[WHAT NEEDS TO BE DONE]:
Each line from the start of the data below through the one containing "Ile17 lies in" must be reproduced exactly.

*** Opening of DATA SHOWN ***

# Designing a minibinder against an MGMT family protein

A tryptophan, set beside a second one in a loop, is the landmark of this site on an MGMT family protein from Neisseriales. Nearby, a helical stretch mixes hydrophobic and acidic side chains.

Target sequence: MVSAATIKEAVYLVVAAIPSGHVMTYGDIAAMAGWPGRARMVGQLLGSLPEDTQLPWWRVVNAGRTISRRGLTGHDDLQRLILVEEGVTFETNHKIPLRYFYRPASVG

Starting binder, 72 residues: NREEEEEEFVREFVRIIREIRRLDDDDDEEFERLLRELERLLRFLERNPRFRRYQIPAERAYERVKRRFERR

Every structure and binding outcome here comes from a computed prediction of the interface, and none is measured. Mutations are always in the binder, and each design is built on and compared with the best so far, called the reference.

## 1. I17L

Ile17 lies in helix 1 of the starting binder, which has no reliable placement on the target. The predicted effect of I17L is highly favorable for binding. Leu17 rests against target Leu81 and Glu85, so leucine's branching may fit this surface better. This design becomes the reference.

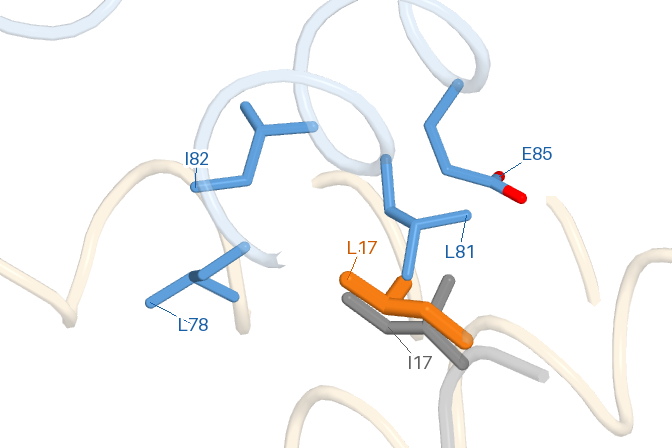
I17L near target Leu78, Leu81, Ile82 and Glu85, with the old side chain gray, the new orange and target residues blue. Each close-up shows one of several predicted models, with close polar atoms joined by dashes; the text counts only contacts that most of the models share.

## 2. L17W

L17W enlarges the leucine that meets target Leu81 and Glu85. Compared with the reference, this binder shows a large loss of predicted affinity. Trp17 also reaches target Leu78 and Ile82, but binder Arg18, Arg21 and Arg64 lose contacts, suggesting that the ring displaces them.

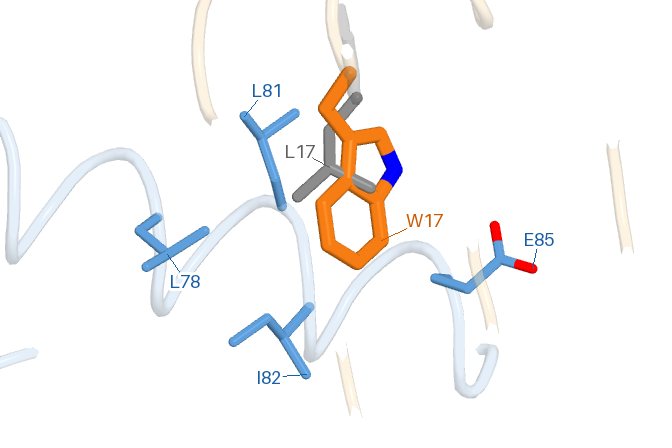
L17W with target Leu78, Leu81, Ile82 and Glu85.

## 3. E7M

*** Close of DATA SHOWN ***

[WORKED SOLUTION]:
# Designing a minibinder against an MGMT family protein

A tryptophan, set beside a second one in a loop, is the landmark of this site on an MGMT family protein from Neisseriales. Nearby, a helical stretch mixes hydrophobic and acidic side chains.

Target sequence: MVSAATIKEAVYLVVAAIPSGHVMTYGDIAAMAGWPGRARMVGQLLGSLPEDTQLPWWRVVNAGRTISRRGLTGHDDLQRLILVEEGVTFETNHKIPLRYFYRPASVG

Starting binder, 72 residues: NREEEEEEFVREFVRIIREIRRLDDDDDEEFERLLRELERLLRFLERNPRFRRYQIPAERAYERVKRRFERR

Every structure and binding outcome here comes from a computed prediction of the interface, and none is measured. Mutations are always in the binder, and each design is built on and compared with the best so far, called the reference.

## 1. I17L

Ile17 lies in helix 1 of the starting binder, which has no reliable placement on the target. The predicted effect of I17L is highly favorable for binding. Leu17 rests against target Leu81 and Glu85, so leucine's branching may fit this surface better. This design becomes the reference.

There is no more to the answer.